Operational efficiency has become a key differentiator in the highly competitive markets that exist today: ensuring higher quality standards, products and services that are ultra personalized, and all the while delivering this in a shorter and shorter time frame, is the challenge now faced by every COO.
Ensuring higher quality standards, products and services that are ultra personalized, and all the while delivering this in a shorter and shorter time frame, is the challenge now faced by every COO.
At the moment, global businesses are required to design much more agile and resilient supply and production chains in order to comply with new trends of consumer behavior (sustainable, green, localised etc.), while also having the ability to adapt on short notice to major pressures, such as the sanitary crisis of 2020.
The business purpose must be specified upfront, and this is not easy when addressing operational excellence. Indeed, optimizing a production chain can mean making it less costly, quicker in execution, stronger in KPI quality, more resilient and secure or even providing a higher mitigation against risks. Most of the time however, it is a combination of all of these. We have distinguished two types of approach: on the one hand we seek to optimize the physical production chain (with transport and transformation of products or goods), and on the other we look to better the unmaterial production chains, typically for services-based business.
Regarding operational excellence, the business statement requires a complex process. It must always satisfy the stakes of those involved, and then look to work these into the right mathematical equations; from here it must ensure an optimum resolution is found using performance algorithms.
An example would be the supply chain for a retirement residence company in response to a crisis. It may be necessary to decrease supplier dependence through the creation of massive stock levels in intermediary warehouses. This would require careful control over supply delivery journeys; it would need to account for factors to reduce both cost and delivery times, with all of this possibly happening over a very large territory.
In this instance or any other, the different node specificities have to be considered from the global level (central systems/applications, global/macro processes etc.) right down to the local one (site/branch capacities, environmental constraints, regulatory constraints, market constraints, operational processes etc.). Insurance companies for instance often find their operations are constrained by a variety of complex, intermediated & lengthy processes (risk management, claims handling, regulation requirements etc.).
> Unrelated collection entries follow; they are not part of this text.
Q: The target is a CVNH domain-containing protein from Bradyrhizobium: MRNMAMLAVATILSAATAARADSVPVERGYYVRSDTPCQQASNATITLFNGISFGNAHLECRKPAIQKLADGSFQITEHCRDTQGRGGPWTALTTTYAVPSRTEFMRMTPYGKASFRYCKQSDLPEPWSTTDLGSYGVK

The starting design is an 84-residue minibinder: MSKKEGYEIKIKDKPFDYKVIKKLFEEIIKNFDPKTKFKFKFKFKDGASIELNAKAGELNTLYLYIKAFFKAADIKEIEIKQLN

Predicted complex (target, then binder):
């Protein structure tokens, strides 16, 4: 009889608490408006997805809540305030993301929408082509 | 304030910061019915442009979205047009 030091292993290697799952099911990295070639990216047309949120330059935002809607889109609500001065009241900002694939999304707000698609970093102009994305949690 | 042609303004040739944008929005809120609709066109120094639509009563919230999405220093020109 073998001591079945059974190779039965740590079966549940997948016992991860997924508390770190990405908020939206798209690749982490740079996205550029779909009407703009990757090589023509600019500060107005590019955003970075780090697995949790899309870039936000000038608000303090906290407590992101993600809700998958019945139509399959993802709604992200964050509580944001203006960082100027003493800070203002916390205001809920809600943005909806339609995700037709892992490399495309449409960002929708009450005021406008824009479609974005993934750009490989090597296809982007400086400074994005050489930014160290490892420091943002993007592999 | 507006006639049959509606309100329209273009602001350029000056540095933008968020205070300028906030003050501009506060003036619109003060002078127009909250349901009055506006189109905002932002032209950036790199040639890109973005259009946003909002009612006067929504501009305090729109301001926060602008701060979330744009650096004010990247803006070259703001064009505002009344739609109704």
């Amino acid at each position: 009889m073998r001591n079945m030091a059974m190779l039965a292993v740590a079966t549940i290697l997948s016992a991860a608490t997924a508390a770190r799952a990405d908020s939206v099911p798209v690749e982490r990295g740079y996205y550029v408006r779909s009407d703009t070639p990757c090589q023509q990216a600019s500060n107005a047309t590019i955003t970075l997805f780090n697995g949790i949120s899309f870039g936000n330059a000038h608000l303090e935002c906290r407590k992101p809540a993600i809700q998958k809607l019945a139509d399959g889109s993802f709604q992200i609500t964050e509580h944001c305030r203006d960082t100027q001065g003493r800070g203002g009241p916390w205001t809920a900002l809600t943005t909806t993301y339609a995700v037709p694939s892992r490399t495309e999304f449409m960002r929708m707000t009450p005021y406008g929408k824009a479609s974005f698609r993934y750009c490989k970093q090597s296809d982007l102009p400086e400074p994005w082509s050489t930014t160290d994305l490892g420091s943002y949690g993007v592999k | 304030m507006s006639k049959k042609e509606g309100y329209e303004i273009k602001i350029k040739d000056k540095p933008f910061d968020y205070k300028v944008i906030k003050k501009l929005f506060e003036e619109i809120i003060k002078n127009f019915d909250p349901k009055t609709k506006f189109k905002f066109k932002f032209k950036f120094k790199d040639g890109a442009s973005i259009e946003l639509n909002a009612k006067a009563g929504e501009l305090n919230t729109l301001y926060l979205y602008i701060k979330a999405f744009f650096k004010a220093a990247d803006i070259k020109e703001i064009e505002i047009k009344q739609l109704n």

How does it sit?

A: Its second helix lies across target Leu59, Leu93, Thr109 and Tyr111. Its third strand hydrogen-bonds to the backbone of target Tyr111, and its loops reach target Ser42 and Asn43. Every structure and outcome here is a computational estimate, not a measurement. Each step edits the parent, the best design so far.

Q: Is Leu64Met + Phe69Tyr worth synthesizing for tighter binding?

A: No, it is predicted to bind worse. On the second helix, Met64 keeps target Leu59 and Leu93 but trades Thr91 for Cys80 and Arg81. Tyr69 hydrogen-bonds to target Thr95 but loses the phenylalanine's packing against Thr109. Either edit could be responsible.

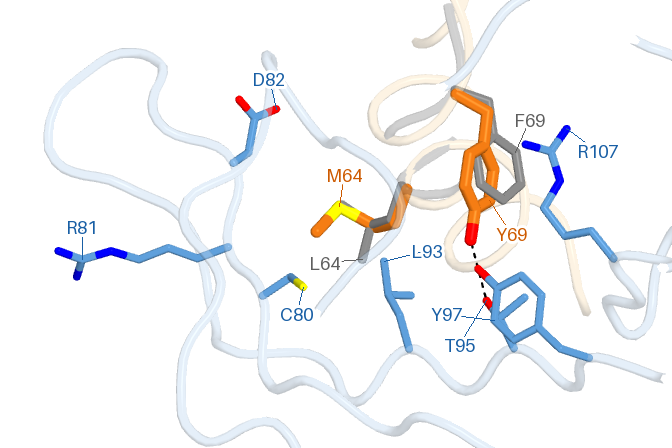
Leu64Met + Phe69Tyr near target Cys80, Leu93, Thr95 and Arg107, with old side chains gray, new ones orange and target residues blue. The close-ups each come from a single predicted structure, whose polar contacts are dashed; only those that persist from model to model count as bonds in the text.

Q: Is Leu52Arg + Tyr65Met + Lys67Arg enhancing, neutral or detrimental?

Simplifying the operating model will mean creating a competitive advantage, through the reduction of internal frictions & costs and more direct access to the customer.
Once the business purpose is specified, then comes execution of the data science, which itself requires a highly specialized approach. There are several technical issues we face using data science for operational excellence.
The first is the complexity of data itself: data sources (applications, IoT or machines for industrial chains, pictures for claim management etc.) are often very heterogeneous. They may contain evolving patterns, and they can be filled with numerous errors (these often occur in measurement of physical quantities, or interpreting unstructured data). So the data collection and cleansing processes need to be very robust, and the data scientists dealing with them experienced.
The IA models designed must be resilient enough to manage small data, incomplete data and data containing errors, and because of this the solution often lies in using a blend of technological modules suitable for chaining everything together. Worth mentioning also is that some of these models might need to be embedded into edge systems, and their coding techniques will have to be adapted to low power chipsets, and asynchronous batch exchanges.
Finally, recommendations issued by the model’s outputs will have to be applicable in the simplest form possible, yet over a large part of the systems and applications park, and accounting always for the possible heterogeneity. One method to achieve this is to liaise with some of the operators (field staff, back-office agent, etc.), and integrate their knowledge and experience, potentially creating dedicated variables in the datasets and models off the back of this.